1.2,2,3,3. -hebutafluoro-5-iodo-
4-decene 2 was produced with a yield of 62%.

Example 80 C6F7I +=-8iMe3→C3F7CH=C(I
) SiMe3 cobalt octacarbonyl (8,5~,0
．． 025 mmol), 1-yo) hebutafluoropropane (296In9.1.0 mmol), trimethylsilylacetylene (98In9.1.0 tnmol)
) and ethanol (0,3d) were heated at 60° C. for 3 hours in a glass sealed tube. After opening the package, it was determined by gas chromatography to find l-iodo-1-trimethylsilyl-3,3,4°4.5,5.5-heptafluoro-1-
Pentene Ωmets was produced with a yield of 77%.

Example 81 Dodecacarbo=/L+Saniron (lo~, 0.02 mmol
), l-iodohebutafluoropropane (296m9,
A mixture of 1.0 mmol I), propargyl trimethyl 7-sine (112 m9゜1.0 mmol) and ethanolamine (14.6 m9.0.24 mmol) was heated at 60°C for 16 hours in a glass sealed tube. After opening the gas As determined by chromatography, 4, 4, 5, 5, 6
, 6.6-hebutafluoro-2-iodo-2-hexenyltrimethelsilane (36) was produced in a yield of 58%.

Example 82 B rCF2CFCIB r + Ribe〉COOMe
-1 → r Dodecacarbonyl saniron (6,5 吃0,013mm0su,
1.2-dibromo-1-chlorotrifluoroethane (2
76,5m9, 1.0 mmos, methyl 3,3-
Dimethyl-4-pentenoate (142~, 1.0mm
and ethanolamine (7,3η, 0.12mm
The mixture was heated at 60° C. for 4 hours in a glass sealed tube.

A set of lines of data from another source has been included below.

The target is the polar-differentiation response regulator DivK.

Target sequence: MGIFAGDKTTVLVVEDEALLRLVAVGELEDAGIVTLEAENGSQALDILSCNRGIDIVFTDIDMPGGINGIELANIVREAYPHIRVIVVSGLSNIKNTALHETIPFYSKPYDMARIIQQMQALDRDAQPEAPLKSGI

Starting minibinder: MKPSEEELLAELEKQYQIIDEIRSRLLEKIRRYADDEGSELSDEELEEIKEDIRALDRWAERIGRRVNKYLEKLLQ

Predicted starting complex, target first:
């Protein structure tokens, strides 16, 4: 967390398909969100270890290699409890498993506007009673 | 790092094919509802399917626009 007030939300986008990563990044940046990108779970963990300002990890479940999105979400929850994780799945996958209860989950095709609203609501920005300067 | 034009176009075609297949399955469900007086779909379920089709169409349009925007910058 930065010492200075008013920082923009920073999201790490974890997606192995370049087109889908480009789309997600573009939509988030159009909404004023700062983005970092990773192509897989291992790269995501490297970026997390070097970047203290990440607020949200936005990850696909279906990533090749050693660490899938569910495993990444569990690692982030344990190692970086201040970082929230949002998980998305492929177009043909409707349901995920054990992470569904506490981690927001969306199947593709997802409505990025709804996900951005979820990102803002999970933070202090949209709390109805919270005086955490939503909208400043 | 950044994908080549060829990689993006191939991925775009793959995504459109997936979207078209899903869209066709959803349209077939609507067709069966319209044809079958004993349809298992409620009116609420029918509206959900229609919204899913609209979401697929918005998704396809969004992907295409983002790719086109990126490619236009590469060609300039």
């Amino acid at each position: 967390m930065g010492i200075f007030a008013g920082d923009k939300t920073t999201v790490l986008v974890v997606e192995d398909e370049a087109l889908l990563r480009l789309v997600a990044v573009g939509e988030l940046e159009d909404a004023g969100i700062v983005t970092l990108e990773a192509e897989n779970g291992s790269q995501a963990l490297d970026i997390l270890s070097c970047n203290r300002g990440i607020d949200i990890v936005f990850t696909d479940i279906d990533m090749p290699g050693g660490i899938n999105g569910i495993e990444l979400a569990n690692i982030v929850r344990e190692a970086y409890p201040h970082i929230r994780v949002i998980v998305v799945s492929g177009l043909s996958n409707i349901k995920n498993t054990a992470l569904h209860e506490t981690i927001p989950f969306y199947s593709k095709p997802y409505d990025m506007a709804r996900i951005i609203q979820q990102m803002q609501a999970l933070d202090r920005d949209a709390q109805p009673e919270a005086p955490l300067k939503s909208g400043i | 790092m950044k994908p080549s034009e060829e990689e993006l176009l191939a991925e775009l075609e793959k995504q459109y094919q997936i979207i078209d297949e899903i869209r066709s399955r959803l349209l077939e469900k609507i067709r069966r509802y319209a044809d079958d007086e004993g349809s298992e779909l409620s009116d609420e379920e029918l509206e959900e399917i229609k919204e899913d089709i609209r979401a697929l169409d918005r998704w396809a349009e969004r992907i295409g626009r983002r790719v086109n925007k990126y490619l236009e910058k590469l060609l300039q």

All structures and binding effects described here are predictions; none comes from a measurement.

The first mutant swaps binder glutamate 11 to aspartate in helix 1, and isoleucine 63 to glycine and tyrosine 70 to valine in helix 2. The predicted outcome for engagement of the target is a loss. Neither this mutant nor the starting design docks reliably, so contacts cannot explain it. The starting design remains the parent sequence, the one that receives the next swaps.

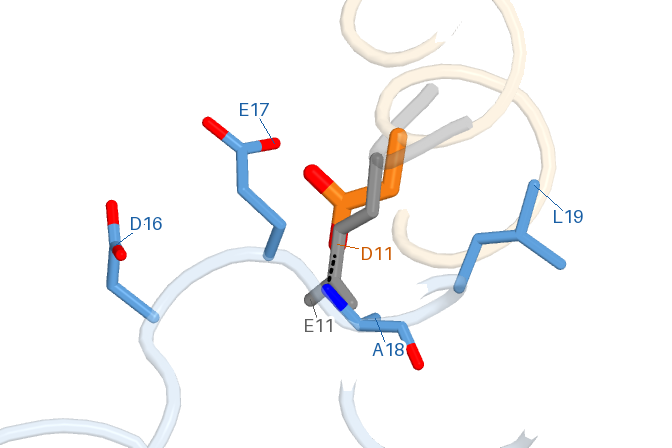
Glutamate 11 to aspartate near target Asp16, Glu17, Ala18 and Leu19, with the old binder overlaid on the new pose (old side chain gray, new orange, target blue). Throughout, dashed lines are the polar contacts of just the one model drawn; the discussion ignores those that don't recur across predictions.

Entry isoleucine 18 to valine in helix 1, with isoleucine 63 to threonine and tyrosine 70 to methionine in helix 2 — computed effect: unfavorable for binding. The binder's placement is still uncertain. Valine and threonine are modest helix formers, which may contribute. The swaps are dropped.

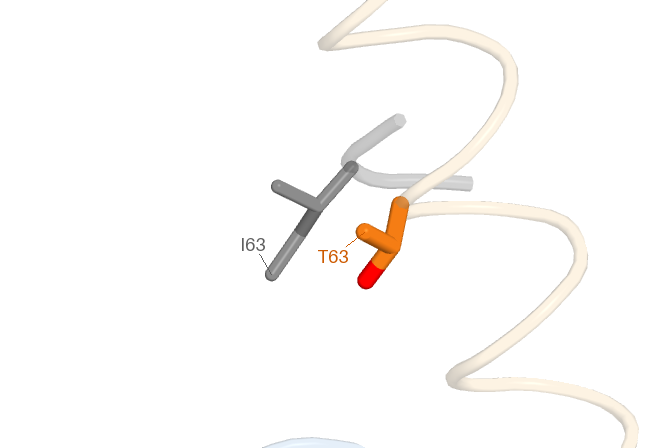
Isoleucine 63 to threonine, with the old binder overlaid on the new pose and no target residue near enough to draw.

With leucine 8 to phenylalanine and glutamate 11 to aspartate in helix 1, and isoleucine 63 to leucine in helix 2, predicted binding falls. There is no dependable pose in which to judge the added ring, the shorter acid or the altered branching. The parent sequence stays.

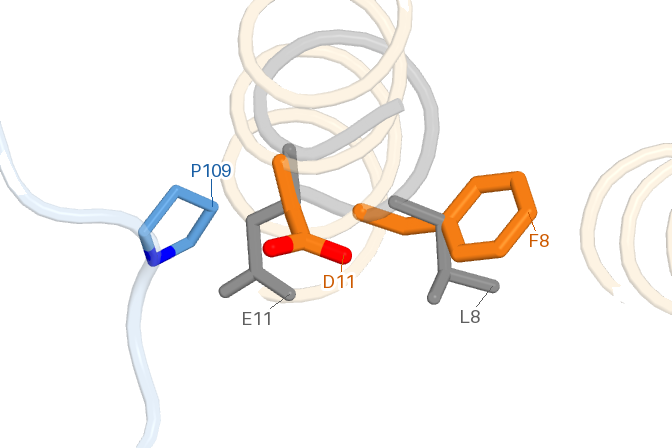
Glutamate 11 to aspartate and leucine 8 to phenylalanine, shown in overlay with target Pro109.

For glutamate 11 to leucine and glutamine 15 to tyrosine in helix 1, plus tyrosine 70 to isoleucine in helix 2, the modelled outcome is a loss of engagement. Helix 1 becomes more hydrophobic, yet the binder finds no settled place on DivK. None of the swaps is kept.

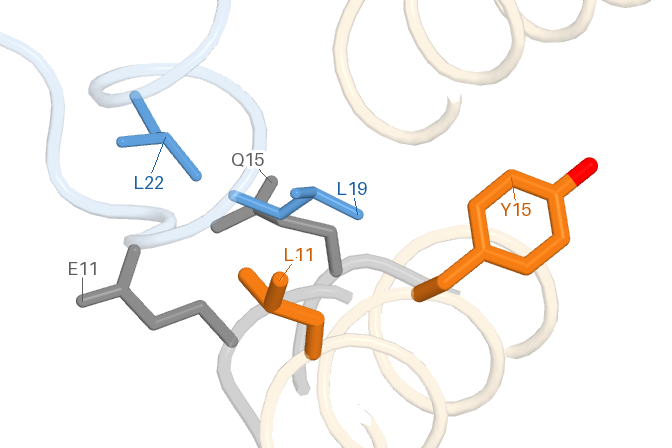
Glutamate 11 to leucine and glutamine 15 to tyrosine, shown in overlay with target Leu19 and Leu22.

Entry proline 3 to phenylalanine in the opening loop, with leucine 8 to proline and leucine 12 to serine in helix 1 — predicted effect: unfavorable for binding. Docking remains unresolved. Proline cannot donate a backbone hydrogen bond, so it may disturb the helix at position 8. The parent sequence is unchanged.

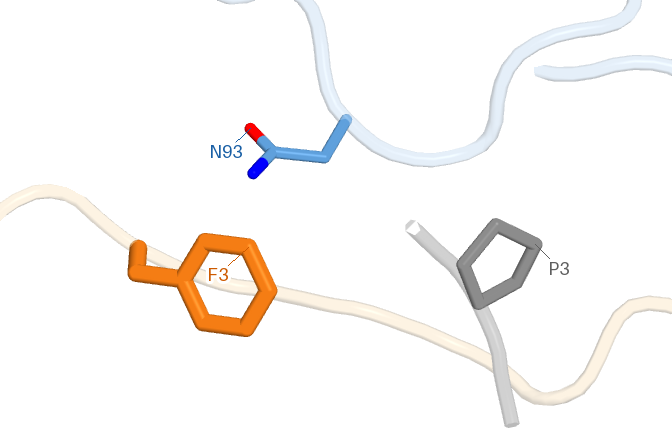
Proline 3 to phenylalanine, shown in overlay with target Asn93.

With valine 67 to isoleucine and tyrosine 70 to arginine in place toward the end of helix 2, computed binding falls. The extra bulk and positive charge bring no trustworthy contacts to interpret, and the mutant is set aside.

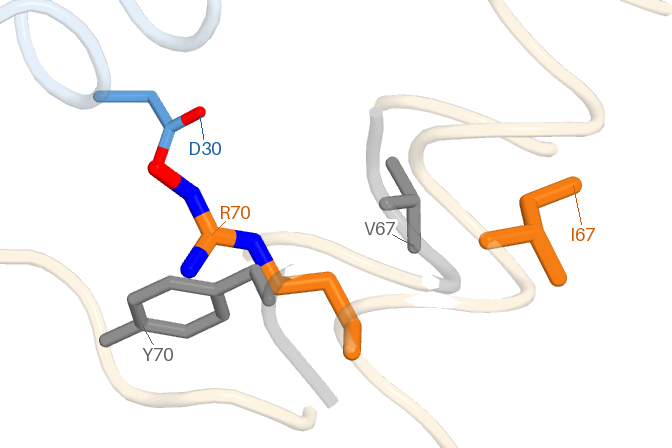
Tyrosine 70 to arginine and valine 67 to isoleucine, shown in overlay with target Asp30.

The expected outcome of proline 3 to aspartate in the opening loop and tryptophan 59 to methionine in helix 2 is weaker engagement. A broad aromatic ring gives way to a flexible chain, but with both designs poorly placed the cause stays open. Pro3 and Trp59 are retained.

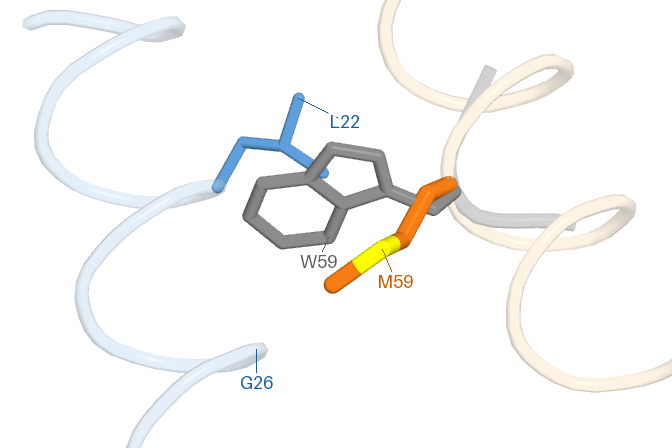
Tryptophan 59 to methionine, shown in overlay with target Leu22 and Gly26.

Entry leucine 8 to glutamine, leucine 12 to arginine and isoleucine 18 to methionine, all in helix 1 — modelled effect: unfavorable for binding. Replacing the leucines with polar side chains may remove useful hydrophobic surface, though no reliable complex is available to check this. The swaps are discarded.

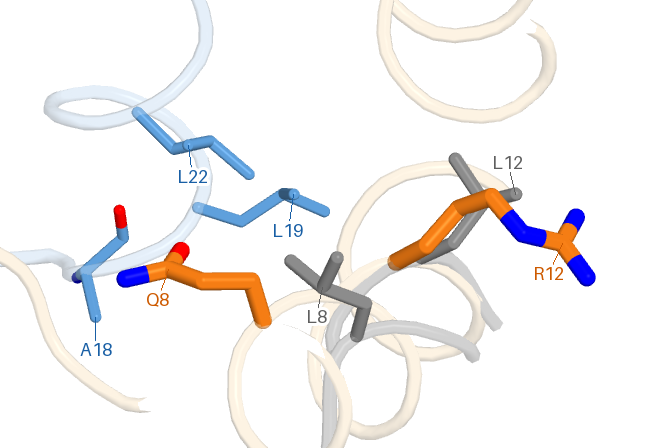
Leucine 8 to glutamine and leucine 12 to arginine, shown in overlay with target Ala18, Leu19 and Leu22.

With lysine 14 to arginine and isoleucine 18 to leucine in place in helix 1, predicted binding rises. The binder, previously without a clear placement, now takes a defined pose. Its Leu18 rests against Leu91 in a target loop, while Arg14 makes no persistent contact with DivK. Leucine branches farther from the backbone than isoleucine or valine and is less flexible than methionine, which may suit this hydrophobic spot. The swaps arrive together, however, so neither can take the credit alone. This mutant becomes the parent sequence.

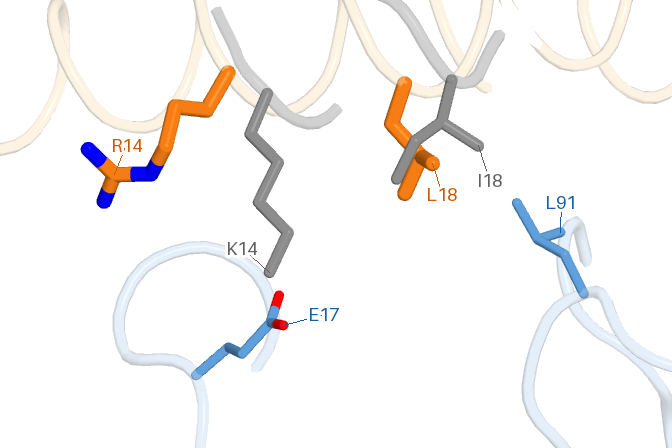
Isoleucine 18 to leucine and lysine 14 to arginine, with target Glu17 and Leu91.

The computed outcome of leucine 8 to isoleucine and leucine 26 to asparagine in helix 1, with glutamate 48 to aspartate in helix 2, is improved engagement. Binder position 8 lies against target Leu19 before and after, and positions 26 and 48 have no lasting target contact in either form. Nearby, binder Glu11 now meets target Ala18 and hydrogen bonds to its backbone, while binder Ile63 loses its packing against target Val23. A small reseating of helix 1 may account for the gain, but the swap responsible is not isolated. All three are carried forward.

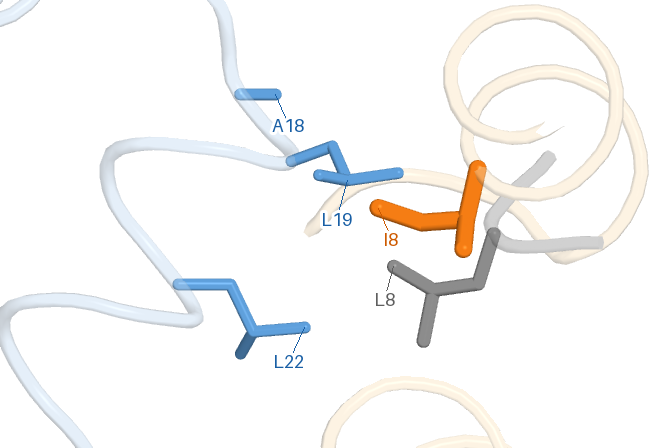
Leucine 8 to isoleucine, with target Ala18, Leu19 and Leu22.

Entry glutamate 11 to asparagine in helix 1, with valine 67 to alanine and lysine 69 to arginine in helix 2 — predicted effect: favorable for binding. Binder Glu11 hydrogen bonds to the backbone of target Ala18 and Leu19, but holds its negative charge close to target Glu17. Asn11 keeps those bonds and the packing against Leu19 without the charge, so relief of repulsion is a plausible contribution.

After opening, it was determined by gas chromatography that methyl 3゜3-dimethyl-4,7-dibromo-6-chloro-
67, foot trifluorohebutanoate (37) is 7
Produced 1-titer in 8% yield. "that's all

Claims (3)

[Claims] (1) Halopolyfluorocarbons having 1 to 20 carbon atoms are converted or converted into ethylene or acetin/in the presence of a periodic carbonyl starting material.
How to make polyfluoroalkyl halides, which is similar to reacting with chlorine (in this case, halogen refers to chlorine, patrilineal, and iodine). (2) The method according to claim (1), which is carried out in the presence of an amine. (3) The method according to item (1) or (2), wherein the Vl group carbonyl is an iron carbonyl complex or a ruthenium carbonyl complex. (4) Range No. 18 (2) or (3) of q9 ¥' + lees, which consists of carrying out the reaction at a reaction temperature of room temperature to 120C.
Seven methods are listed in the section.